Jordi Gonzalez, nurse manager for the emergency room, started one morning at 6:30 this month with 25 patients from other departments in ER beds, leaving only four open.

"Because we are boarding as many as we have this morning, we are pushing out in the hallways," he said. "Obviously it's not ideal to be in the hallway here."

There are other factors leading to the crowding: COVID-19 patients need to be isolated to keep the virus from spreading, taking up valuable rooms. And during this peak, it has been difficult to transfer people to skilled nursing and mental health facilities, which are also short-staffed but not required by law to take new patients, as emergency departments are.

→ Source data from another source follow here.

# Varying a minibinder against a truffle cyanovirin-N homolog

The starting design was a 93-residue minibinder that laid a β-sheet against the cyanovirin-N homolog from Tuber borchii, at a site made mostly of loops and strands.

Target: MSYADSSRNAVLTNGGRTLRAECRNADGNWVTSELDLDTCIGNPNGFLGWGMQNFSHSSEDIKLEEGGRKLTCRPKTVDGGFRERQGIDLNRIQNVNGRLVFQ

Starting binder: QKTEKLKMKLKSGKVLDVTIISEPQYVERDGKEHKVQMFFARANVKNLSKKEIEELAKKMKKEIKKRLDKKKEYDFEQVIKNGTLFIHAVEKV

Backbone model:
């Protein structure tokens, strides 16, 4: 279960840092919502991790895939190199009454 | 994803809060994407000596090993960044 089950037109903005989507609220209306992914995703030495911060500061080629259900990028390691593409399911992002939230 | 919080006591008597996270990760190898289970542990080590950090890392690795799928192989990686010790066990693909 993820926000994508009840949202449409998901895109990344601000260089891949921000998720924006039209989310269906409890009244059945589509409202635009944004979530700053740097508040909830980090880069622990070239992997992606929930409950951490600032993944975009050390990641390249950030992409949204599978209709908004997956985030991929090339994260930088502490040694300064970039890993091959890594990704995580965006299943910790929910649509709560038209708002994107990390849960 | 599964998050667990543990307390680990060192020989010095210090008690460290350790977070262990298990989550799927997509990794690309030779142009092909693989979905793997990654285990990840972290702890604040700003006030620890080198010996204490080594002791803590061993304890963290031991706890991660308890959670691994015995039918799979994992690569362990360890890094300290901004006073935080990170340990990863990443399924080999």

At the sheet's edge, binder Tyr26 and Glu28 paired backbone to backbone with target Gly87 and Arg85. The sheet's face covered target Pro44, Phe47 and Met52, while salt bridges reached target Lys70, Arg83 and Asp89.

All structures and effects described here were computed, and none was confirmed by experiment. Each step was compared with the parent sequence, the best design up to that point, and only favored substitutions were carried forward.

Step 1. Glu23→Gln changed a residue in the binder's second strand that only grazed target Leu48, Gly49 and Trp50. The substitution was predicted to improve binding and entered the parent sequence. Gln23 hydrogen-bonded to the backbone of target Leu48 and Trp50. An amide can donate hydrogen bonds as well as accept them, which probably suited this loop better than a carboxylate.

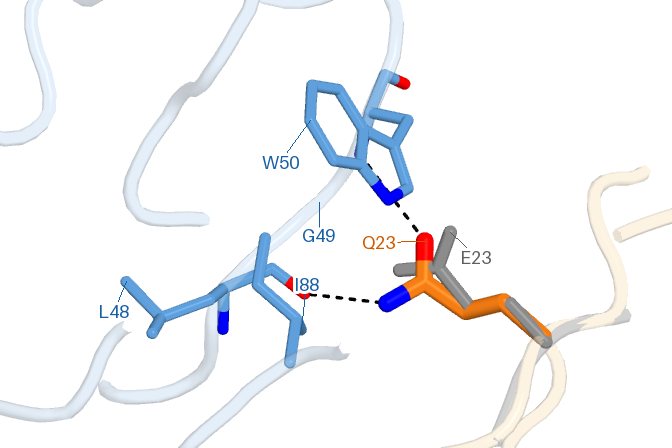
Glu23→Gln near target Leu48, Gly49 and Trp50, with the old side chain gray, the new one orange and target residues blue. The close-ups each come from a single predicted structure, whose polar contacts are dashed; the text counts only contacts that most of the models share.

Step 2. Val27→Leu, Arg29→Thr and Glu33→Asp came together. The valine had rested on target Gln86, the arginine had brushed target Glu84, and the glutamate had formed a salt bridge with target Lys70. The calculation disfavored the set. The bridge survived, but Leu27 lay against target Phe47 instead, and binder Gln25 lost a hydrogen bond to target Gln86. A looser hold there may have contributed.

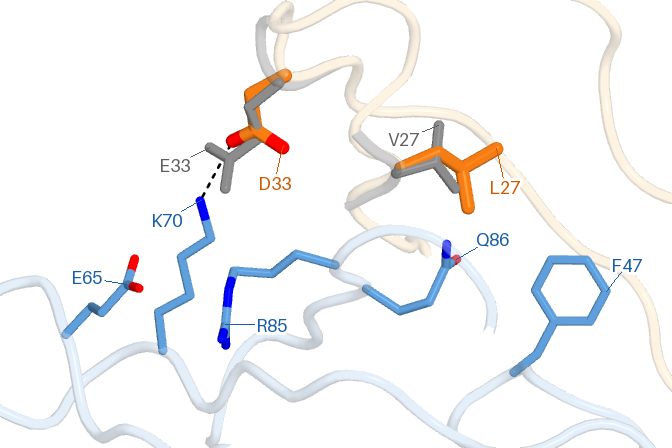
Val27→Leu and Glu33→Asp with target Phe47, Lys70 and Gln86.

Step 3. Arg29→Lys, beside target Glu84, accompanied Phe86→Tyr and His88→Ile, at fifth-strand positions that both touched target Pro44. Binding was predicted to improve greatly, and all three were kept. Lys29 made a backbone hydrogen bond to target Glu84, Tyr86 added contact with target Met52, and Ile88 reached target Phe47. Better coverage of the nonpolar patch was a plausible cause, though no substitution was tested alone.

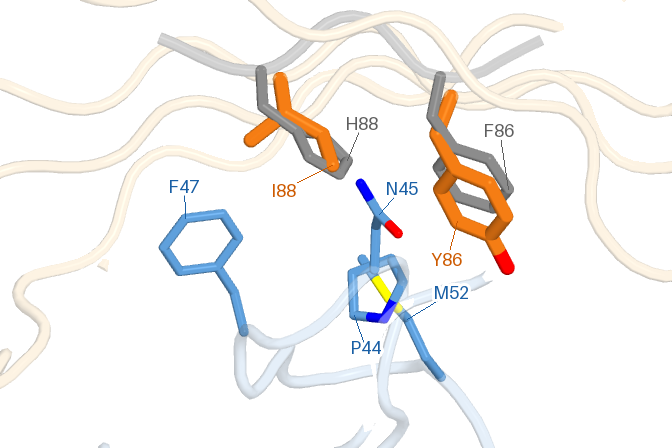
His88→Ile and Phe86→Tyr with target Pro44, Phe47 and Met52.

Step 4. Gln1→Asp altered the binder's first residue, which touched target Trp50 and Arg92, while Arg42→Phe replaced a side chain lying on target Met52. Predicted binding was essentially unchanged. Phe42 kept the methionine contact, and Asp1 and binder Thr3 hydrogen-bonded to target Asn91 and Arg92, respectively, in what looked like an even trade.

The early morning is the quietest time of day. "Our volume will explode between 7 and 11 a.m.," Gonzalez said. They usually don't clear out the waiting areas until 3 or 4 a.m. the next day.

At 7:30 a.m., people started streaming in, many with COVID-19 symptoms.

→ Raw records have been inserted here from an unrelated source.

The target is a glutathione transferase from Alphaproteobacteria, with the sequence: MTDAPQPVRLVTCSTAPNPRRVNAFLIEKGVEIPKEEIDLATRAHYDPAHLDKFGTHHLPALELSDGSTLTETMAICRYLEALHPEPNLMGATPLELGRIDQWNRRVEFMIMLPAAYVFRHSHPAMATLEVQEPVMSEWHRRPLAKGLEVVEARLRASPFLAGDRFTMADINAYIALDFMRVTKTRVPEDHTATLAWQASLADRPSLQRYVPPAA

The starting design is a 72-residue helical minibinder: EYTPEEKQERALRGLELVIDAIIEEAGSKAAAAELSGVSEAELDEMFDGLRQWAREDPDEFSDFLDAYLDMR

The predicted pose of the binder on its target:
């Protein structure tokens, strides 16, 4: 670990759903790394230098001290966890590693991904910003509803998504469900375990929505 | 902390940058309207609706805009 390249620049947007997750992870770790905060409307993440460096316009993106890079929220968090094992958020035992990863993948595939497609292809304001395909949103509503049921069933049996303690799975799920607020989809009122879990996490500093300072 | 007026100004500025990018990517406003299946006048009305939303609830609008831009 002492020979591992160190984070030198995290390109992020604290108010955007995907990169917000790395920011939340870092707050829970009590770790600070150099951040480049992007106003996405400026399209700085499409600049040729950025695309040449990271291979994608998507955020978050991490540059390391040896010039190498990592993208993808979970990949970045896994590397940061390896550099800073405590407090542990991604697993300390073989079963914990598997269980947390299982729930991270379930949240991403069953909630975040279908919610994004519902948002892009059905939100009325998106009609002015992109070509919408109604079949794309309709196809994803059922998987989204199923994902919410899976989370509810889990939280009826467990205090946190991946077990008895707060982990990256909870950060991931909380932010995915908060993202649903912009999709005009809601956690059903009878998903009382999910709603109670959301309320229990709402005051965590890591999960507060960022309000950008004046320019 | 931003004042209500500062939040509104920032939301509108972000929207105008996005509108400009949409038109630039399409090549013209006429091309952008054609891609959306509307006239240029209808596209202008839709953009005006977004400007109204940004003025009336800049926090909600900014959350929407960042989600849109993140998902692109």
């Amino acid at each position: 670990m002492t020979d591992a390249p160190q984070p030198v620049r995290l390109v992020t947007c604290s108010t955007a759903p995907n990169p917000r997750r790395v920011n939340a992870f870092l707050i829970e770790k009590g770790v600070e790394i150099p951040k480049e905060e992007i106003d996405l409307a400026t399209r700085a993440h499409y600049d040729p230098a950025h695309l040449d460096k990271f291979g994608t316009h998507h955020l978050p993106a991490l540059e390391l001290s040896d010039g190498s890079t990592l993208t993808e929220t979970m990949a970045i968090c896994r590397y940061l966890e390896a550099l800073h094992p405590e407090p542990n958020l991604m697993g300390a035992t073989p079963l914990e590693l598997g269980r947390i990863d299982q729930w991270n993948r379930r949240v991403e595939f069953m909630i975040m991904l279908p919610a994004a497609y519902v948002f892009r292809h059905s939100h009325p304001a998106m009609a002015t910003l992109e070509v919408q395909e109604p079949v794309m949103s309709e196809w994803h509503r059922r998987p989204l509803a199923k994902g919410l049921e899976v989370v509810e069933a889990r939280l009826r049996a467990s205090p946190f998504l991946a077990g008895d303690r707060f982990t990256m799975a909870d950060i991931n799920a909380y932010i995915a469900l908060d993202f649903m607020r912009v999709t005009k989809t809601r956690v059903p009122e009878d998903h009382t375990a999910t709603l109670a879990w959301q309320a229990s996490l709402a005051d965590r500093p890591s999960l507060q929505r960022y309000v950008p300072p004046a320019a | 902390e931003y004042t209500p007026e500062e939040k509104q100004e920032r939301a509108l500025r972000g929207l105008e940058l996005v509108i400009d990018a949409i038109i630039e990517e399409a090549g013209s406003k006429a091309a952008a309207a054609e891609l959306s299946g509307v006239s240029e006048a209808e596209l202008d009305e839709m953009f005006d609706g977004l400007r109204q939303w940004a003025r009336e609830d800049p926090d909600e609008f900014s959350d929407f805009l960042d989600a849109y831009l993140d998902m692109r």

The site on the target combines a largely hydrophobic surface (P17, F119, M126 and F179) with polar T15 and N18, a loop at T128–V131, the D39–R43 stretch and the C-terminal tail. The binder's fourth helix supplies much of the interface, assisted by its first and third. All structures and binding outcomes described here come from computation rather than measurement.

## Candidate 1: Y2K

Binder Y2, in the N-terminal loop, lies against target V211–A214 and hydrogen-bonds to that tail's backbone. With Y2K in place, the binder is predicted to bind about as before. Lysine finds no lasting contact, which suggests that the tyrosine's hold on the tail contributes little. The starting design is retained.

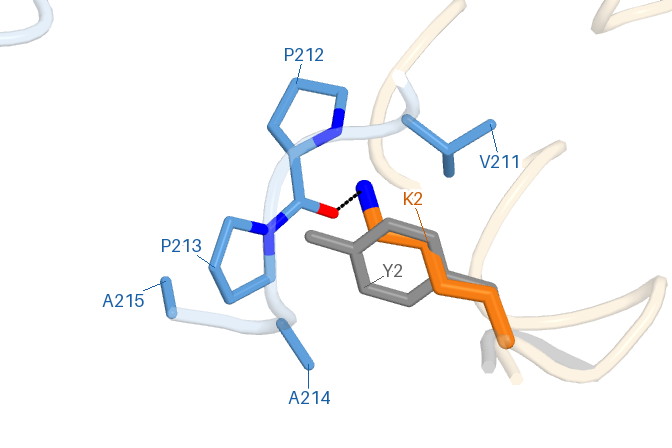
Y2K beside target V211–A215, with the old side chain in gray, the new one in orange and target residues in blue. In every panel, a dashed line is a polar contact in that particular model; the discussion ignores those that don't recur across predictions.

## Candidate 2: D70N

Latima Russell, 37, brought her son Aaron into the triage tent to see a doctor and get tested for the virus. He'd had a bad cough for three days, and her back was aching. They went to St. Francis Medical Center the day before and waited more than seven hours without ever seeing a nurse.

"They didn't do a test or nothing. I just left," she said. "Here they get you in and get you out."

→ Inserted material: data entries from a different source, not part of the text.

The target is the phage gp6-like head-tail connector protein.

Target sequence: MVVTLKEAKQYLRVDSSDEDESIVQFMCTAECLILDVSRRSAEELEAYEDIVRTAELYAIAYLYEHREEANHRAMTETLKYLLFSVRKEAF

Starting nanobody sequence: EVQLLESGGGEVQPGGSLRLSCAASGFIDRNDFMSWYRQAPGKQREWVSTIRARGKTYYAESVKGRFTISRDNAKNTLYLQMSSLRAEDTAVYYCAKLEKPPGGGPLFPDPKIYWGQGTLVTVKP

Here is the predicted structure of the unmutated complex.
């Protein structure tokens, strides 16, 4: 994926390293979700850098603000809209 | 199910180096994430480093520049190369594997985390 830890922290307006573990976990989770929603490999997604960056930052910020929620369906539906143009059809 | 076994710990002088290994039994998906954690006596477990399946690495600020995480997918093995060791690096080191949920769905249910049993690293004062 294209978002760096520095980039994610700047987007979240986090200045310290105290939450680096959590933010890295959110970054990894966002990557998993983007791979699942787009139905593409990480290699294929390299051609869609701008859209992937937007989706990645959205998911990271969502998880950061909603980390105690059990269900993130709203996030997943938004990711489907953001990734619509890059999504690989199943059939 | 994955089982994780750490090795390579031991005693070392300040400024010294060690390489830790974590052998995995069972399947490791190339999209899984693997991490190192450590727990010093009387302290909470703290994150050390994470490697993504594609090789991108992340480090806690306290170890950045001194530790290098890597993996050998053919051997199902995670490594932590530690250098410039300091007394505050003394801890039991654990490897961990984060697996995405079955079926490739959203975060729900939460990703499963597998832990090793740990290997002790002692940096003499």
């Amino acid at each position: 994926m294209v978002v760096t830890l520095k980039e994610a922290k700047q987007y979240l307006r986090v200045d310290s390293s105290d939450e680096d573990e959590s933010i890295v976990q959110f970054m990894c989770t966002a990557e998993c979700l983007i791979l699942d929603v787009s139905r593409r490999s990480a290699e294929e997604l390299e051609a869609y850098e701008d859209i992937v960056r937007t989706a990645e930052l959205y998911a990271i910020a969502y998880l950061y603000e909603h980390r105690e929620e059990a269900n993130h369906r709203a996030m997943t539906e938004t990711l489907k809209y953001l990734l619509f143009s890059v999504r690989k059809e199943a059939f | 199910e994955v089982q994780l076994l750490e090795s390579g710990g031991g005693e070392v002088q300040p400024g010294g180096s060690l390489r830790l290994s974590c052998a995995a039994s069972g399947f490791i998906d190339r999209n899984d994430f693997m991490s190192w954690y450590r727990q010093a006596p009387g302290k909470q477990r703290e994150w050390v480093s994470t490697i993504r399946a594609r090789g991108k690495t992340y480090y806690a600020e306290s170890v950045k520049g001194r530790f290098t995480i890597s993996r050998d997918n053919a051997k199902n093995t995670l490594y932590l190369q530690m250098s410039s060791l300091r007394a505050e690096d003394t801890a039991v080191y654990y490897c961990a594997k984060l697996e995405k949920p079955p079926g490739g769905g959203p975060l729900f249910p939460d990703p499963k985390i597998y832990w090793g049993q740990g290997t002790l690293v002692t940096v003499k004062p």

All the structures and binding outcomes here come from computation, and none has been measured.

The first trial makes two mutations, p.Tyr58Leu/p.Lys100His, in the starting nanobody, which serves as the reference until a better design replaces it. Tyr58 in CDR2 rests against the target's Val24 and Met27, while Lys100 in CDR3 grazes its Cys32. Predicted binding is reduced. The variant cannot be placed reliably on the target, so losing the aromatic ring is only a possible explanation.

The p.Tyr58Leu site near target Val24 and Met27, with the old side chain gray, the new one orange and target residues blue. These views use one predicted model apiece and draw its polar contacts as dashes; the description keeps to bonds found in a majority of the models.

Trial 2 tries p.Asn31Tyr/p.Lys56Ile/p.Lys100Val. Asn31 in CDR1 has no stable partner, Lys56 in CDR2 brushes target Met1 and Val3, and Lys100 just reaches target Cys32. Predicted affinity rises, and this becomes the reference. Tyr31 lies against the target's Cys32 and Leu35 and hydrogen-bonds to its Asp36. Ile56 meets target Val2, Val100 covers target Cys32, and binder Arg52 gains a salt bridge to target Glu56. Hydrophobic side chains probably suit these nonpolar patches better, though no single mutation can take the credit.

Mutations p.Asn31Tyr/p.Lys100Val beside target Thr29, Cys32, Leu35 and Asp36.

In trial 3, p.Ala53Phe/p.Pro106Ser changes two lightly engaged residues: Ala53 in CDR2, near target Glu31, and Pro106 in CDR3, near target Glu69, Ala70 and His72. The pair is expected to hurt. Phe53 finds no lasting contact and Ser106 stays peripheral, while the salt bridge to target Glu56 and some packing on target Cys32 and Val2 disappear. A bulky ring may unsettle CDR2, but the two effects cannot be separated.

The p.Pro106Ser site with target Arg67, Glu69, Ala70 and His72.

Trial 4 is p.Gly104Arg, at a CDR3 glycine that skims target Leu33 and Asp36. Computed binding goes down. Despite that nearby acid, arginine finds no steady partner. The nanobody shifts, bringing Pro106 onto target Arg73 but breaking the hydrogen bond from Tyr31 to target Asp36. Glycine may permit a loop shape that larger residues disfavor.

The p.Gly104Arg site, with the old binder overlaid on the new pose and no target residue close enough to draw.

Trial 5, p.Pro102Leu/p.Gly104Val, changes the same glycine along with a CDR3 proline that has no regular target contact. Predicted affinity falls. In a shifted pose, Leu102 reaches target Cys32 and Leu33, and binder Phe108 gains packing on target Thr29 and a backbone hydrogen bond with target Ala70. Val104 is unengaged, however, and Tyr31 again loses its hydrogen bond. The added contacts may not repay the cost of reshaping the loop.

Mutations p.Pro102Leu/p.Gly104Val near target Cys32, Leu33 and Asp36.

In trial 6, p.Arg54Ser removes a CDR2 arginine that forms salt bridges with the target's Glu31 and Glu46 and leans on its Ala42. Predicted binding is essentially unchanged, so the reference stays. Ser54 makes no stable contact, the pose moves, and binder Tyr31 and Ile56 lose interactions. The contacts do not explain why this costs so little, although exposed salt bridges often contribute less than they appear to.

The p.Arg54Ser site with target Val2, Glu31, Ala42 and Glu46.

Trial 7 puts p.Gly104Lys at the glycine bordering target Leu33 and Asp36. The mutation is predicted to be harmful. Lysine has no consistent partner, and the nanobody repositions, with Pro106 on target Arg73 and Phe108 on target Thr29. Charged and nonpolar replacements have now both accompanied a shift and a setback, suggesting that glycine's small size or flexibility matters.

A nurse did an initial triage assessment to determine how serious their cases were within five minutes. They were transferred to some chairs outside the ER, where a nurse came out with a swab to test Aaron.

"OK, buddy, I only need to be in your nose for about 10 seconds in one nostril," she said.

He turned his head, teared up and started crying before she could count to two. A doctor checked him. His oxygen level was normal, and other vital signs were good. He wrote the mom a prescription for an over-the-counter Tylenol elixir, so that her Medi-Cal plan would pay for it, and off they went.

Jahnee Desselle, 32, sat in the same area outside waiting to see a doctor, while more acute patients were transferred inside. She had body aches, chills and labored breathing that kept her up all night. She is unvaccinated, insisting her religion does not allow the inoculations. She had just got back from a family reunion hunting alligators in Louisiana and, if she were to test positive, suspected she got the virus there.

Dr. Adam Ash approached.

"What's going on?

"I woke up this morning having a hard time breathing. For the last couple days, my chest has been hurting. And I had a real bad earache and a sore throat. I've been feeling like throwing up, and some chills. It's been going on for the last week."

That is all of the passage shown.